Here are the Stella's for the past year:

7TH PLACE :
Kathleen Robertson of Austin, Texas was awarded $80,000 by a jury after breaking her ankle tripping over a toddler who was running inside a furniture store. The store owners were understandably surprised by the verdict, considering the running toddler was her own son.

6TH PLACE :
Carl Truman, 19, of Los Angeles, California won $74,000 plus medical expenses when his neighbor ran over his hand with a Honda Accord. Truman apparently didn't notice there was someone at the wheel of the car when he was trying to steal his neighbor's hubcaps.

5TH PLACE :
Terrence Dickson, of Bristol, Pennsylvania , was leaving a house he had just burglarized by way of the garage. Unfortunately for Dickson, the automatic garage door opener malfunctioned and he could not get the garage door to open. Worse, he couldn't re-enter the house because the door connecting the garage to the house locked when Dickson pulled it shut. Forced to sit for eight days on a case of Pepsi and a large bag of dry dog food, he sued the homeowner's insurance company claiming undue mental anguish. Amazingly, the jury said the insurance company must pay Dickson $500,000 for his anguish.

4TH PLACE :
Jerry Williams, of Little Rock, Arkansas, garnered 4th Place in the Stella's when he was awarded $14,500 plus medical expenses after being bitten on the butt by his next door neighbor's beagle - even though the beagle was on a chain in its owner's fenced yard. Williams did not get as much as he asked for because the jury believed the beagle might have been provoked at the time of the butt bite because Williams had climbed over the fence into the yard and repeatedly shot the dog with a pellet gun.

3RD PLACE :
Third place goes to Amber Carson of Lancaster, Pennsylvania because a jury ordered a Philadelphia restaurant to pay her $113,500 after she slipped on a spilled soft drink and broke her tailbone.

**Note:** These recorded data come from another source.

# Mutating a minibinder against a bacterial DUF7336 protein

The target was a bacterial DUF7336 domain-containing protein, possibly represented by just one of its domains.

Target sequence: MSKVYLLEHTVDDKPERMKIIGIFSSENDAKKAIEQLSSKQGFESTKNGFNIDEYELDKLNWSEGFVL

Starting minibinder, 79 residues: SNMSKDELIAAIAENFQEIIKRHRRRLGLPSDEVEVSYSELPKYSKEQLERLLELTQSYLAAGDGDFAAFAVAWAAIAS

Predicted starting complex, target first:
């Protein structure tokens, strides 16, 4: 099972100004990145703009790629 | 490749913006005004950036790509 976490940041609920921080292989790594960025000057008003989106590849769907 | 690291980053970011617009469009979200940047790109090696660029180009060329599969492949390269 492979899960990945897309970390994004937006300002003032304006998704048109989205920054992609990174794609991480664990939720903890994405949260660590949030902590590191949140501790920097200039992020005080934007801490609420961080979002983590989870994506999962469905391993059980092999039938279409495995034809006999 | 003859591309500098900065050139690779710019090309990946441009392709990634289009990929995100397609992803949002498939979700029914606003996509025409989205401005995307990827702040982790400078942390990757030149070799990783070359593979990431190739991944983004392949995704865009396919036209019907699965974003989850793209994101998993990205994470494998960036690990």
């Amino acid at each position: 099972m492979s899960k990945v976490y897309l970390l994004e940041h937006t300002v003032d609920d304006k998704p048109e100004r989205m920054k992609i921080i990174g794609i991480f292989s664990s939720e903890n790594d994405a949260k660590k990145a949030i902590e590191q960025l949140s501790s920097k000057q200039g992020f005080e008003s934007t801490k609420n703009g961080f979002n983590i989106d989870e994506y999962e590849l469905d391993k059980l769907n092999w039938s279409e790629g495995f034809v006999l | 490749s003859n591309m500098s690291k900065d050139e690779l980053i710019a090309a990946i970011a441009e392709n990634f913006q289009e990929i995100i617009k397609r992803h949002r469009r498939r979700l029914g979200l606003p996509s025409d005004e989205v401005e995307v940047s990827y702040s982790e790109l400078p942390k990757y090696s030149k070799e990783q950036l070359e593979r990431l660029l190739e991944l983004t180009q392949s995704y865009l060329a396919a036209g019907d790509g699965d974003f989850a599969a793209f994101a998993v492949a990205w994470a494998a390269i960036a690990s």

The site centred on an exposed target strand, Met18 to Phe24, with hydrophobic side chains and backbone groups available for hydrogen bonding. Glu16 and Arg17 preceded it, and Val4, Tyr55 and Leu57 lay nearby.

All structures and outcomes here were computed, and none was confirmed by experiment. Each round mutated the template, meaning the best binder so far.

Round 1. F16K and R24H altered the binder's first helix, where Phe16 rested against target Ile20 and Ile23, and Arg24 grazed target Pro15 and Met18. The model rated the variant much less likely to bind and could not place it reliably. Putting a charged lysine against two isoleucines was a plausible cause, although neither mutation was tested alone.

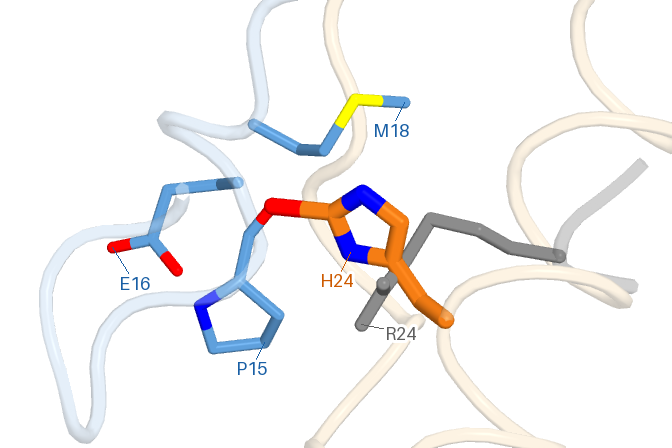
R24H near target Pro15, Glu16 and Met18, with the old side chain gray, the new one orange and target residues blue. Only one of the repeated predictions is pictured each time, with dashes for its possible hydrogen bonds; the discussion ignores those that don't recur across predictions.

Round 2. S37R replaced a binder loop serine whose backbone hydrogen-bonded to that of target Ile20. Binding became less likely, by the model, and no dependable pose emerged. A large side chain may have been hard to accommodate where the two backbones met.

The reason the soft drink was on the floor: Ms. Carson had thrown it at her boyfriend 30 seconds earlier during an argument.

2ND PLACE :
Kara Walton, of Claymont, Delaware sued the owner of a night club in a nearby city because she fell from the bathroom window to the floor, knocking out her two front teeth. Even though Ms. Walton was trying to sneak through the ladies room window to avoid paying the $3.50 cover charge, the jury said the night club had to pay her $12,000 plus dental expenses.

1ST PLACE :
This year's runaway First Place Stella Award winner was Mrs. Merv Grazinski, of Oklahoma City, Oklahoma, who purchased a new 32-foot Winnebago motor home. On her first trip home from an OU football game, having driven onto the freeway, she set the cruise control at 70 mph and calmly left the driver's seat to go to the back of the Winnebago to make herself a sandwich.. Not surprisingly, the motor home left the free way, crashed and overturned. Also not surprisingly, Mrs. Grazinski sued Winnebago for not putting in the owner's manual that she couldn't actually leave the driver's seat while the cruise control was set. The Oklahoma jury awarded her $1,750,000 PLUS a new motor home. Winnebago actually changed their manuals as a result of this suit, just in case Mrs. Grazinski has any relatives who might also buy a motor home.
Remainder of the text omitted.